Distributed coloring in sparse graphs with fewer colors

Distributed coloring in sparse graphs with fewer colors
Abstract : We are concerned with efficiently coloring sparse graphs in
the distributed setting with as few colors as possible. According to
the celebrated Four Color Theorem, planar graphs can be colored with
at most 4 colors, and the proof gives a (sequential) quadratic
algorithm finding such a coloring. A natural problem is to improve
this complexity in the distributed setting. Using the fact that planar
graphs contain linearly many vertices of degree at most 6, Goldberg,
Plotkin, and Shannon obtained a deterministic distributed algorithm
coloring n-vertex planar graphs with 7 colors in O(logn) rounds. Here,
we show how to color planar graphs with 6 colors in polylog(n) rounds.

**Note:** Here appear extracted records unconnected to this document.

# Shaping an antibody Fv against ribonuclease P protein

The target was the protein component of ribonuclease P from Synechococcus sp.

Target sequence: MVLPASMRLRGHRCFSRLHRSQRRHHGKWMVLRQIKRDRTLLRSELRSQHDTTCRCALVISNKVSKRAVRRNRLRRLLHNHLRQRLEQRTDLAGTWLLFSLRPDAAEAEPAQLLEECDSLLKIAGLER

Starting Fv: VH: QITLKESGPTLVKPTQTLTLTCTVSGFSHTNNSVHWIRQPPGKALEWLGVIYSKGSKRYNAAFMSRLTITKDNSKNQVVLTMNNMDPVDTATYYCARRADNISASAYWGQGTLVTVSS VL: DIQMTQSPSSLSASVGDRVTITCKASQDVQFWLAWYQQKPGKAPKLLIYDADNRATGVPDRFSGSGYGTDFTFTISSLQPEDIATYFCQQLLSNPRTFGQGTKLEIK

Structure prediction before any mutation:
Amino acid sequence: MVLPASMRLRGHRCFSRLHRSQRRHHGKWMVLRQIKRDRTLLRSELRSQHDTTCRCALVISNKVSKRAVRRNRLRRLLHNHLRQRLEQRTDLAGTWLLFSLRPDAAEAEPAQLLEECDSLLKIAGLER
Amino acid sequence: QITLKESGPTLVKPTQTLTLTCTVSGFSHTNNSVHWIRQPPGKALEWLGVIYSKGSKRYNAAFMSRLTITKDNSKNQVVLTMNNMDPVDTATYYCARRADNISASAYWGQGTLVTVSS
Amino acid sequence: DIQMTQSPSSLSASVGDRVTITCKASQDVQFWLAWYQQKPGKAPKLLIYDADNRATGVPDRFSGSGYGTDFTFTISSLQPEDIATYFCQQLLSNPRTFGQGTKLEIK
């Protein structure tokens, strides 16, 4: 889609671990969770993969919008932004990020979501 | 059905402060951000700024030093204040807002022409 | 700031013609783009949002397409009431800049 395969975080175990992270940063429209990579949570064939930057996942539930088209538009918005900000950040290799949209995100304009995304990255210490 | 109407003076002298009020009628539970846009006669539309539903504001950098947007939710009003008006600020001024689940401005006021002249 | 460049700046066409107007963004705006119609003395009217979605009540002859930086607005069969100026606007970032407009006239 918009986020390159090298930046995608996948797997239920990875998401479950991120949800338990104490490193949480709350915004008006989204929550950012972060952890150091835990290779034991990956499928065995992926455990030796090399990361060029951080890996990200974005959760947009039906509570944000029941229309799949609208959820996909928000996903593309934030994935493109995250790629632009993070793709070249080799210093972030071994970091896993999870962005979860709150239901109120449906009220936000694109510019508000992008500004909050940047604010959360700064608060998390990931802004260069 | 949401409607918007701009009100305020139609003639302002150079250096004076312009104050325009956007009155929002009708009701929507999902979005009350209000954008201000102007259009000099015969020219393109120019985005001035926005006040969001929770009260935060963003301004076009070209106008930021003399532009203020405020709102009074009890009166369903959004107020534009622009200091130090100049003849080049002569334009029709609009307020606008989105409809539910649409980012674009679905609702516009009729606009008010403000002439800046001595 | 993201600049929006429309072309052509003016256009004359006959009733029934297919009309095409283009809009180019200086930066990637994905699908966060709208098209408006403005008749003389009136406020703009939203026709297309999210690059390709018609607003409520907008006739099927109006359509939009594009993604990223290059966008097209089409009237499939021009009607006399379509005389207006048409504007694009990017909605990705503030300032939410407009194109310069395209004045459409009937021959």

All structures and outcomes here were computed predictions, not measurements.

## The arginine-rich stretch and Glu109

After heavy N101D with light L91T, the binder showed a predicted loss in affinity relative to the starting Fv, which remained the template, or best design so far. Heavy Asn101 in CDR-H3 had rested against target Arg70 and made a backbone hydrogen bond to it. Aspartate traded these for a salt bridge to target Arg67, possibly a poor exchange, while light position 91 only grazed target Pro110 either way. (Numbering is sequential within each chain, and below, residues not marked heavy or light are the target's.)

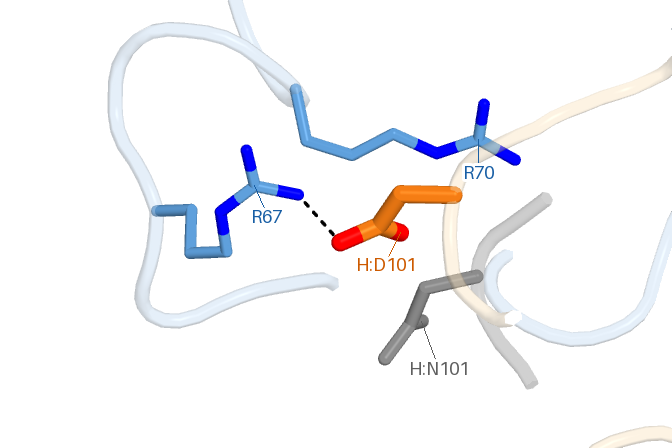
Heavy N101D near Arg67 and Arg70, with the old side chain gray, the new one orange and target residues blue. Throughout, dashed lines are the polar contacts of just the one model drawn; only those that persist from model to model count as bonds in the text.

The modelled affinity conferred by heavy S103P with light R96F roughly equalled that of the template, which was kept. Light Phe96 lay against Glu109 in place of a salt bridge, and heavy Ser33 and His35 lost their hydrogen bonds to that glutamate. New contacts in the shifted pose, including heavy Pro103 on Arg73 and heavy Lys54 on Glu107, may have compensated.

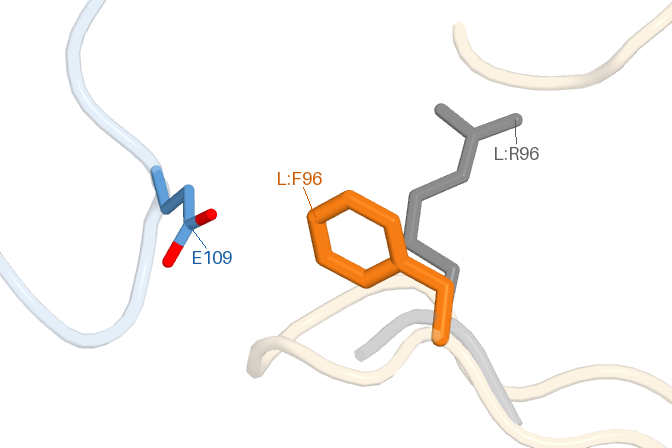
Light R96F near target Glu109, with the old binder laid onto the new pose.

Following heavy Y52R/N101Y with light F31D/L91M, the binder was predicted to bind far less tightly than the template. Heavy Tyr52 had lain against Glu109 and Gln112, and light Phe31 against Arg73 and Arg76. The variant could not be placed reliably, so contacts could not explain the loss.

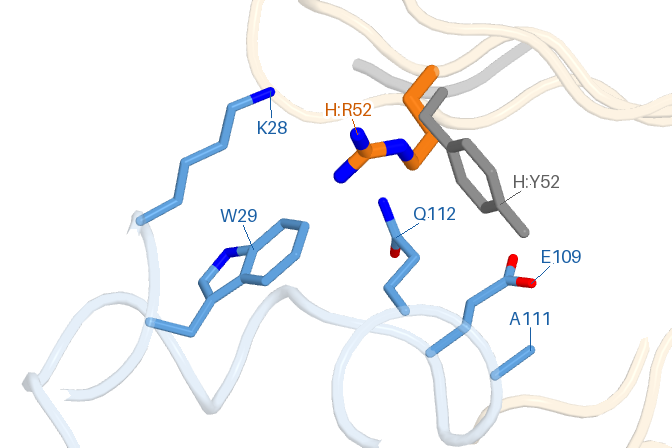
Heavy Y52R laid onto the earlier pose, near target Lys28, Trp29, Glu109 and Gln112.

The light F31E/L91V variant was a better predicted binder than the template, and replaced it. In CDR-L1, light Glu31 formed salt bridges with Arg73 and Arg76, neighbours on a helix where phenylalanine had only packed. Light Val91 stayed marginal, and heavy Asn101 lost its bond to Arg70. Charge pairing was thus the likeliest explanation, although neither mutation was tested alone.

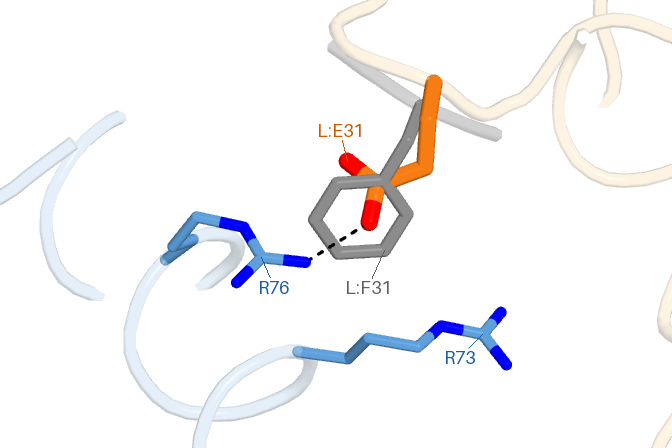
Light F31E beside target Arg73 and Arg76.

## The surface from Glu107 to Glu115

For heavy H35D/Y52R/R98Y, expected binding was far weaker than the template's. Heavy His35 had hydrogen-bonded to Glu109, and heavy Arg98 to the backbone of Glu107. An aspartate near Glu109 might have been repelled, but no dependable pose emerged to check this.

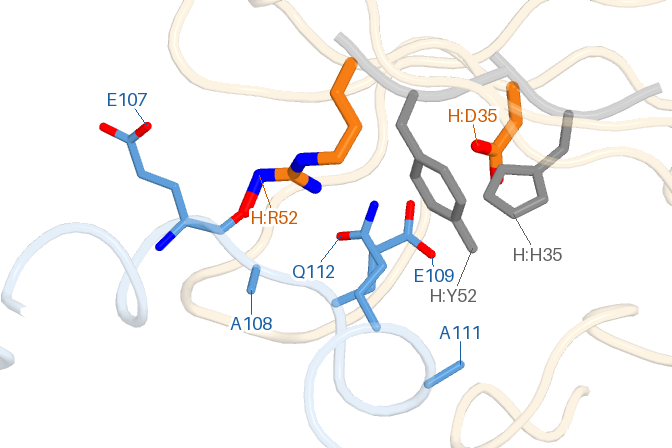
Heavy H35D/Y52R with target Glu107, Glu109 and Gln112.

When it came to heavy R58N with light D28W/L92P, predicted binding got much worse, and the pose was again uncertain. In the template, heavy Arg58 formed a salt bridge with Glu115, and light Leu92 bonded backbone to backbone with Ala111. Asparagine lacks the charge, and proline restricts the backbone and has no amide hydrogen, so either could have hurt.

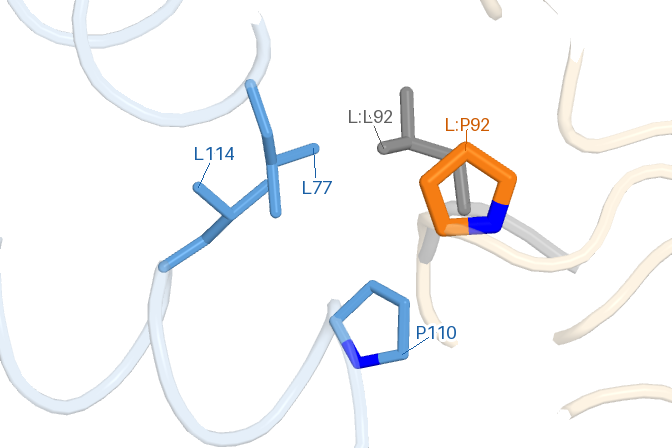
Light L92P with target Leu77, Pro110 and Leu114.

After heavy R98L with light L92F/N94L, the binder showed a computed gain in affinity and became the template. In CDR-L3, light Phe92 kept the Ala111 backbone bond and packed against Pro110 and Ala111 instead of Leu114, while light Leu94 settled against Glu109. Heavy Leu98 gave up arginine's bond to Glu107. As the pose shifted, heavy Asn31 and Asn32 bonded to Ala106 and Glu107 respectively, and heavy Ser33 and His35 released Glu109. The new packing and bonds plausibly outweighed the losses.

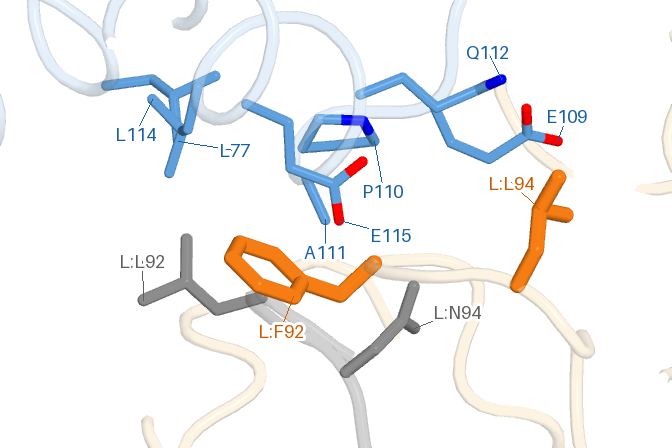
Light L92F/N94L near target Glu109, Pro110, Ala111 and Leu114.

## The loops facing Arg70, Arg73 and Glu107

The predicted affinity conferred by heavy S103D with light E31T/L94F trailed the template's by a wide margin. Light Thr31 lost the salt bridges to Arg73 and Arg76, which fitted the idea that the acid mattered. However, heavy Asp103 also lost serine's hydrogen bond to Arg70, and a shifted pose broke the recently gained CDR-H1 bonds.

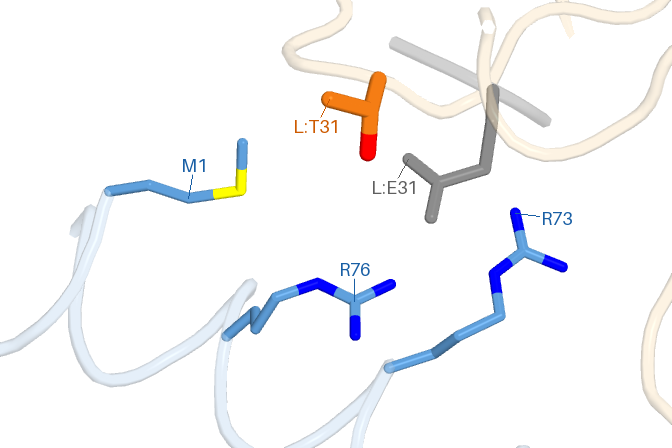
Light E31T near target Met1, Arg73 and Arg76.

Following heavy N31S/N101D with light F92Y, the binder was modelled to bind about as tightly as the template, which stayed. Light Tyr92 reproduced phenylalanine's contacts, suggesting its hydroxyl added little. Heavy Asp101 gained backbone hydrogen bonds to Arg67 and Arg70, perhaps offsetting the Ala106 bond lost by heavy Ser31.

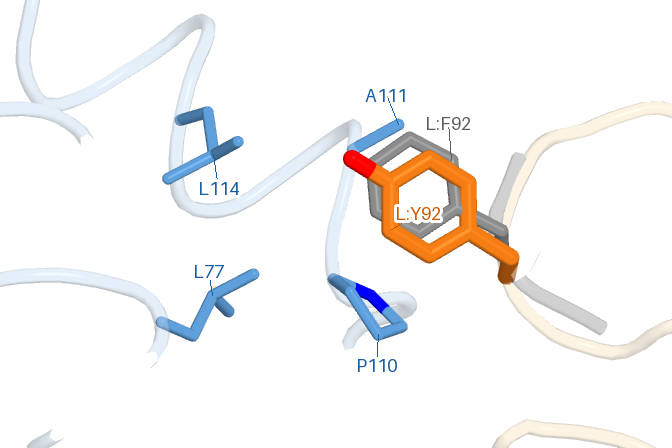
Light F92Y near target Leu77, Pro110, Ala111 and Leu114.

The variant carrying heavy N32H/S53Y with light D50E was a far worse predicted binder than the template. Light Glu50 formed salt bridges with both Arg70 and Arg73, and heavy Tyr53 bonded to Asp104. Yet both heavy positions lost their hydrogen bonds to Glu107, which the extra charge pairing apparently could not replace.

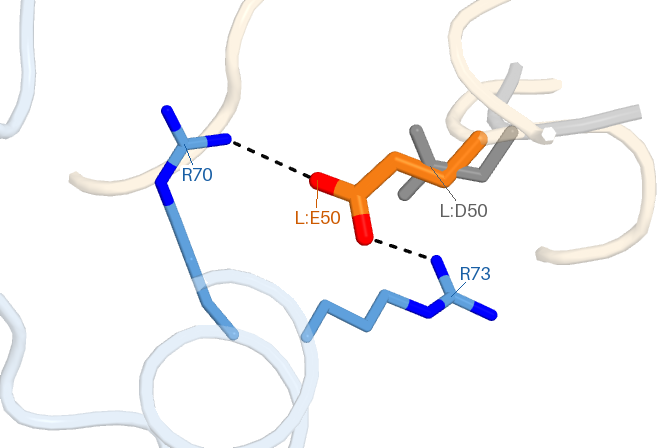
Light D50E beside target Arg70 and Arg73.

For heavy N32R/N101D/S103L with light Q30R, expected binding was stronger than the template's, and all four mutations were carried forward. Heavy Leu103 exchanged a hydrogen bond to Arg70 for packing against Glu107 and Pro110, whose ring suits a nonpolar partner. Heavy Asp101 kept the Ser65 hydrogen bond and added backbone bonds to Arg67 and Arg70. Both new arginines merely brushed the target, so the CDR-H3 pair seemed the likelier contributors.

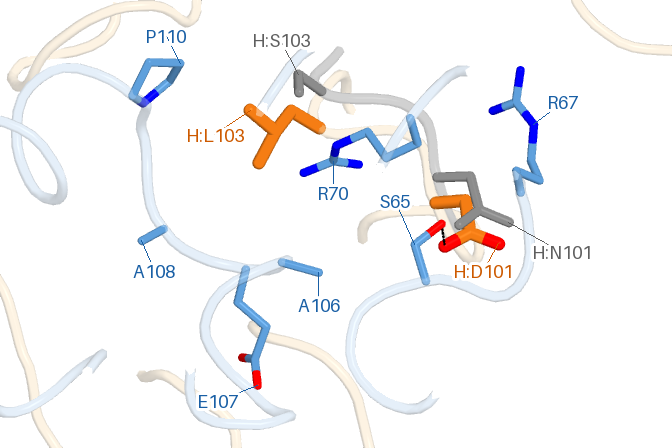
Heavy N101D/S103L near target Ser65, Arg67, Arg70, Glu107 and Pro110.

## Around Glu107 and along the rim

Our algorithm indeed works more generally in the list-coloring setting
and for sparse graphs (for such graphs we improve by at least one the
number of colors resulting from an efficient algorithm of Barenboim
and Elkin, at the expense of a slightly worst complexity). Our bounds
on the number of colors turn out to be quite sharp in general. Among
other results, we show that no distributed algorithm can color every
n-vertex planar graph with 4 colors in o(n) rounds. This is joint work
with Pierre Aboulker, Nicolas Bousquet and Louis Esperet.